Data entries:

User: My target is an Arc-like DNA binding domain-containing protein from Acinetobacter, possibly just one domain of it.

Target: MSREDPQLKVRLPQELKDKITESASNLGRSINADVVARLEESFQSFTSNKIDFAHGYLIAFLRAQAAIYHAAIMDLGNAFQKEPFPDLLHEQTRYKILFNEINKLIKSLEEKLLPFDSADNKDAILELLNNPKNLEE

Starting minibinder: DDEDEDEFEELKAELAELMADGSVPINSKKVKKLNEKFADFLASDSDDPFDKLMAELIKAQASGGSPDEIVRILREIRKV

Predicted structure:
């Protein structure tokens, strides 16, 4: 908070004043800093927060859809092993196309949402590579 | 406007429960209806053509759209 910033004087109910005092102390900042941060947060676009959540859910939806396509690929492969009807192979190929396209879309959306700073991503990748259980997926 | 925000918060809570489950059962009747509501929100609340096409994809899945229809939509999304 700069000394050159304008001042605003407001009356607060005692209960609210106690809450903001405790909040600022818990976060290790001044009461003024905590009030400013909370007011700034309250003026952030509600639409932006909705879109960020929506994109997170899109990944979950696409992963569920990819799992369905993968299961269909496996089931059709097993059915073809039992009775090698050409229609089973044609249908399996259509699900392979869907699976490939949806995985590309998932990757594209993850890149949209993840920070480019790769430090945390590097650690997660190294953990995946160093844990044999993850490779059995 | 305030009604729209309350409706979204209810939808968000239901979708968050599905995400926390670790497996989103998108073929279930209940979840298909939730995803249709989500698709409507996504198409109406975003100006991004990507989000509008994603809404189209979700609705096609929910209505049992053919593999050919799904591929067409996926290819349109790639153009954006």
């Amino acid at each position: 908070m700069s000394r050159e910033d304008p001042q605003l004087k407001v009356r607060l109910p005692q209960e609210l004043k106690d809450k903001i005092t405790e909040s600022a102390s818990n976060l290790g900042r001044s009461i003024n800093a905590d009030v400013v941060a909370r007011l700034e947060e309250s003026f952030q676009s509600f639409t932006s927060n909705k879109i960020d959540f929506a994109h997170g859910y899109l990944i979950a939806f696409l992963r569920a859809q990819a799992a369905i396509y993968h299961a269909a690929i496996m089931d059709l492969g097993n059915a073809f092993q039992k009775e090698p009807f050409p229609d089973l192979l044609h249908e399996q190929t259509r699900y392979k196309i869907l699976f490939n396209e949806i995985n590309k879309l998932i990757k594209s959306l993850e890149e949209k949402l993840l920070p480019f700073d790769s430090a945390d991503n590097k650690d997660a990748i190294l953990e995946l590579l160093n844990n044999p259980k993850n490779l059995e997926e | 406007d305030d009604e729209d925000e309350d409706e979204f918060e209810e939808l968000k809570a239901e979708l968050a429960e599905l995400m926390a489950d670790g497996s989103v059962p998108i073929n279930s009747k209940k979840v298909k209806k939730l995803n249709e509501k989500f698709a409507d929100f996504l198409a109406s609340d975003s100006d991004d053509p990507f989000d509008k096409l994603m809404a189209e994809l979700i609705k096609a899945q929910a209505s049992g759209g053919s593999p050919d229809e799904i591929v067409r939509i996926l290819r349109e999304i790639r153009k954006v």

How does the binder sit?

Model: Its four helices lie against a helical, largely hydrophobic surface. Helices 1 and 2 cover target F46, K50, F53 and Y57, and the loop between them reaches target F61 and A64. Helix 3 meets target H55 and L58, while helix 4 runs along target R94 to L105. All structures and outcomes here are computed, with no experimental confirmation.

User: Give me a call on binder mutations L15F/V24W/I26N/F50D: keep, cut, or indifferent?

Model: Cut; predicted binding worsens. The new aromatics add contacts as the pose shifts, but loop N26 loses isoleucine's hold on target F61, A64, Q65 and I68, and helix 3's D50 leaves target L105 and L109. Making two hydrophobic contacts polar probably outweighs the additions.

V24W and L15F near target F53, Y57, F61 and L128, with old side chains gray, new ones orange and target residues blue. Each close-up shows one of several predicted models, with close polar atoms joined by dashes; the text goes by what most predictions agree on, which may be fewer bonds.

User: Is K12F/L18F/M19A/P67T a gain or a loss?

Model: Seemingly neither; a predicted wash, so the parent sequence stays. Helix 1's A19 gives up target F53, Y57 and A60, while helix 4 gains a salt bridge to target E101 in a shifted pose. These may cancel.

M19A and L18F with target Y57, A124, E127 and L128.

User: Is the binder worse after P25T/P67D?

--

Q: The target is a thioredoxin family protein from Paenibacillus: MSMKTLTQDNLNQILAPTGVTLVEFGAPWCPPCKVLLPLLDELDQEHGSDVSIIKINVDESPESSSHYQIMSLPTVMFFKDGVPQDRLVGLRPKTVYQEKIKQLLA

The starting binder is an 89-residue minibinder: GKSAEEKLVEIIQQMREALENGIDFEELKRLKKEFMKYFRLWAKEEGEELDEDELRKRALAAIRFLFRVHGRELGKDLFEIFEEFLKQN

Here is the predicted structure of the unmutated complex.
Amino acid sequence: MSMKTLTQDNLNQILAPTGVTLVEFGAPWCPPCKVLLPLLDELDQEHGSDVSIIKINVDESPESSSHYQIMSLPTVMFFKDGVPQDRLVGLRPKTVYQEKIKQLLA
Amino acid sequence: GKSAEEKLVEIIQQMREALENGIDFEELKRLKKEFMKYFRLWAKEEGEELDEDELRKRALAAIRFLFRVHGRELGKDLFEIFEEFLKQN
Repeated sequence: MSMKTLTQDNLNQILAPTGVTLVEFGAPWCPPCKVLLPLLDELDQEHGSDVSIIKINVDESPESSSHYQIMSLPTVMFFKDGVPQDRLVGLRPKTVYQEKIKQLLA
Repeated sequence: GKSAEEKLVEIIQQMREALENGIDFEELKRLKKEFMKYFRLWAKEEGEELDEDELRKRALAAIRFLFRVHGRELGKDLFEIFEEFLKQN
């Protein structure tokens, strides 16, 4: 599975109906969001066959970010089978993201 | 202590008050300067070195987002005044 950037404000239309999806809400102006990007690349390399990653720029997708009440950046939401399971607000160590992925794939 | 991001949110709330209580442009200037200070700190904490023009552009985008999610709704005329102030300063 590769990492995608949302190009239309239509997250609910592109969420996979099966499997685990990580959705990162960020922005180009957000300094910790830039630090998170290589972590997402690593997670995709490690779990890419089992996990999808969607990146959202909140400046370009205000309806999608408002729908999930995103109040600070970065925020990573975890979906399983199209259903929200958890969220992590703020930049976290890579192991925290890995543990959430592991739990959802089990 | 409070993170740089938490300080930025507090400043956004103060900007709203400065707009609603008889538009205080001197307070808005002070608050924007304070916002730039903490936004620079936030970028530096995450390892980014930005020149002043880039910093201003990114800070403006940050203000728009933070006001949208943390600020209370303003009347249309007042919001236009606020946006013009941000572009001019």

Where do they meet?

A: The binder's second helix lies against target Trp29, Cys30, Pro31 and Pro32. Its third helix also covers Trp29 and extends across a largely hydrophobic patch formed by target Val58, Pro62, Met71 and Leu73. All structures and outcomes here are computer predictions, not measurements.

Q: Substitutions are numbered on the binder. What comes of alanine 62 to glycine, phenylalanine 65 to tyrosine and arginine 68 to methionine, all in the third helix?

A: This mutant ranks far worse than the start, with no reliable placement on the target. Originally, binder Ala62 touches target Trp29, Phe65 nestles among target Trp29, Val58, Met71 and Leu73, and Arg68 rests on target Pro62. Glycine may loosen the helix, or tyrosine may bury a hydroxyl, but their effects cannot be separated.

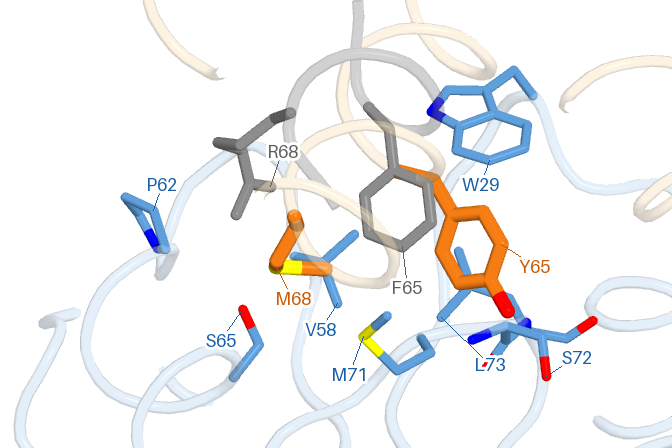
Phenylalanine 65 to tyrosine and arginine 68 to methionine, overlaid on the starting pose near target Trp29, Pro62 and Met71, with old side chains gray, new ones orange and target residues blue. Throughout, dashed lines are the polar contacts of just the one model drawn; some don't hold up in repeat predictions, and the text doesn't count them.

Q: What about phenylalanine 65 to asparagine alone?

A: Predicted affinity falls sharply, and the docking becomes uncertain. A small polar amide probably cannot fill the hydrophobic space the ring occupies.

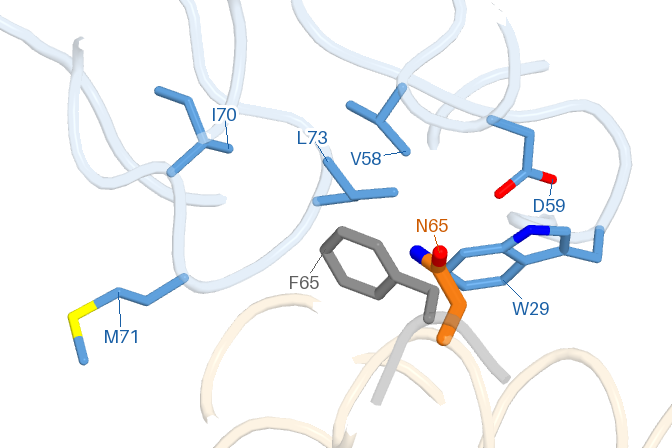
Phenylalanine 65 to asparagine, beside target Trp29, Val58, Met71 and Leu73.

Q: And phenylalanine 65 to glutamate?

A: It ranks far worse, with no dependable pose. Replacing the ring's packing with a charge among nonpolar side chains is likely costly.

--

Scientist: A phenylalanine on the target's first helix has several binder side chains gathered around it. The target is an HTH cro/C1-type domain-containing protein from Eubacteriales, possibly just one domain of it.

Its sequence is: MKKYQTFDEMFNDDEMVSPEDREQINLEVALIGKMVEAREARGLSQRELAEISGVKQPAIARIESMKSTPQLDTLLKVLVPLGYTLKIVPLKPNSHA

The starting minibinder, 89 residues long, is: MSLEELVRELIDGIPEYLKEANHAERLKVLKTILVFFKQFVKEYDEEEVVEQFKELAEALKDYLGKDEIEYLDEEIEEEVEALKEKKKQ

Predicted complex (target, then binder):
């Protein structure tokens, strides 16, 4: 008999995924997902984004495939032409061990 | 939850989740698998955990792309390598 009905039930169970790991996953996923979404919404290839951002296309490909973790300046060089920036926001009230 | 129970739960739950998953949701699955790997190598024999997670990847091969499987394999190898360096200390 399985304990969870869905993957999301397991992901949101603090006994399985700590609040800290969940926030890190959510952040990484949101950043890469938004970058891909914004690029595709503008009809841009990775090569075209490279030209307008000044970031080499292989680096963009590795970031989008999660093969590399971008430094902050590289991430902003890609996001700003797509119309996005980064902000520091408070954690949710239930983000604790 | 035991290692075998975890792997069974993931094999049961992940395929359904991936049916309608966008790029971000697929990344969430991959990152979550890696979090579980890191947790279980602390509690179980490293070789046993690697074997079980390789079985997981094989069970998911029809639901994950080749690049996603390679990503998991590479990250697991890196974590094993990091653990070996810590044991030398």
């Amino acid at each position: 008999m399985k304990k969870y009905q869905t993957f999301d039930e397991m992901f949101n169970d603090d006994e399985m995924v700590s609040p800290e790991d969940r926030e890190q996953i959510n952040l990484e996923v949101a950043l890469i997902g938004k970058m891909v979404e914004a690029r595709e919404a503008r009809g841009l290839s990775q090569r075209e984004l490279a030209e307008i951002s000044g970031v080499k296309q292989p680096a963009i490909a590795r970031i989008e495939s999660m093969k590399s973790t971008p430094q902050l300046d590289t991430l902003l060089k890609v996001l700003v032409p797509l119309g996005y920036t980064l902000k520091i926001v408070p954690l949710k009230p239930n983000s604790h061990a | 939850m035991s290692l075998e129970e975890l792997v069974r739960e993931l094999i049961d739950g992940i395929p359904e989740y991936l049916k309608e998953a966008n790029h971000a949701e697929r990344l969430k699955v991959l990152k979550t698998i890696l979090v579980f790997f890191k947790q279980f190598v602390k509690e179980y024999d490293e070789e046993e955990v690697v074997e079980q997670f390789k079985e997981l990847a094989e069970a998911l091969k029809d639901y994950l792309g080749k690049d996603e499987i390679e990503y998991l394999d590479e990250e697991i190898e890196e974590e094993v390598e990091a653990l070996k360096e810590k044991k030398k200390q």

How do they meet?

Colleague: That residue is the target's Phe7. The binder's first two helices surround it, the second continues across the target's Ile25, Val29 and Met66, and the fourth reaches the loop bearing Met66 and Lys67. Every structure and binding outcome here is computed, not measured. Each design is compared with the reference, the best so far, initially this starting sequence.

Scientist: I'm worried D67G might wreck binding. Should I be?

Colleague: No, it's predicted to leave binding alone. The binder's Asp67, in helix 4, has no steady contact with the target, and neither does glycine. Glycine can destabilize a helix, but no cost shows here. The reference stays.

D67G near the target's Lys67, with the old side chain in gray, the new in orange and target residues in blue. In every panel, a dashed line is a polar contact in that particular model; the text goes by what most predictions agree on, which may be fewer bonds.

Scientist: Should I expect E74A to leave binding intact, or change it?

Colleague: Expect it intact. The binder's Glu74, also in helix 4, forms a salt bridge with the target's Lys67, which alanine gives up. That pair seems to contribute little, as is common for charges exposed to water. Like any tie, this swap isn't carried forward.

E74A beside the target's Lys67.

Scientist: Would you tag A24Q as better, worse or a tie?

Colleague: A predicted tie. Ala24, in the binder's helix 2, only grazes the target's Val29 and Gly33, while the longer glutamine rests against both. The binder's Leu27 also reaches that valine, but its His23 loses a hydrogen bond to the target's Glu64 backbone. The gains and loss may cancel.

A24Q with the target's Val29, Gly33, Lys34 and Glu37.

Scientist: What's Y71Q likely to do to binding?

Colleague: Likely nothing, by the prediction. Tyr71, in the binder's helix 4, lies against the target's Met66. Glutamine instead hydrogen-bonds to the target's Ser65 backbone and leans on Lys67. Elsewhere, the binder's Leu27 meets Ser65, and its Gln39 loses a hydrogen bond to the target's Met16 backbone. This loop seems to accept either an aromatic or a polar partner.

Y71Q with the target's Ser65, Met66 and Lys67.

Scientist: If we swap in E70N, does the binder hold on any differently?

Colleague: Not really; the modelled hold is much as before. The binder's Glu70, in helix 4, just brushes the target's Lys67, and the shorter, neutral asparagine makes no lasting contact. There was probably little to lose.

Work request:
Look above for the line holding "A24Q with the", then set down exactly that line and every line after it up to and including the line holding "Colleague: Not really;", with nothing else.

Result of this exercise:
A24Q with the target's Val29, Gly33, Lys34 and Glu37.

Scientist: What's Y71Q likely to do to binding?

Colleague: Likely nothing, by the prediction. Tyr71, in the binder's helix 4, lies against the target's Met66. Glutamine instead hydrogen-bonds to the target's Ser65 backbone and leans on Lys67. Elsewhere, the binder's Leu27 meets Ser65, and its Gln39 loses a hydrogen bond to the target's Met16 backbone. This loop seems to accept either an aromatic or a polar partner.

Y71Q with the target's Ser65, Met66 and Lys67.

Scientist: If we swap in E70N, does the binder hold on any differently?

Colleague: Not really; the modelled hold is much as before. The binder's Glu70, in helix 4, just brushes the target's Lys67, and the shorter, neutral asparagine makes no lasting contact. There was probably little to lose.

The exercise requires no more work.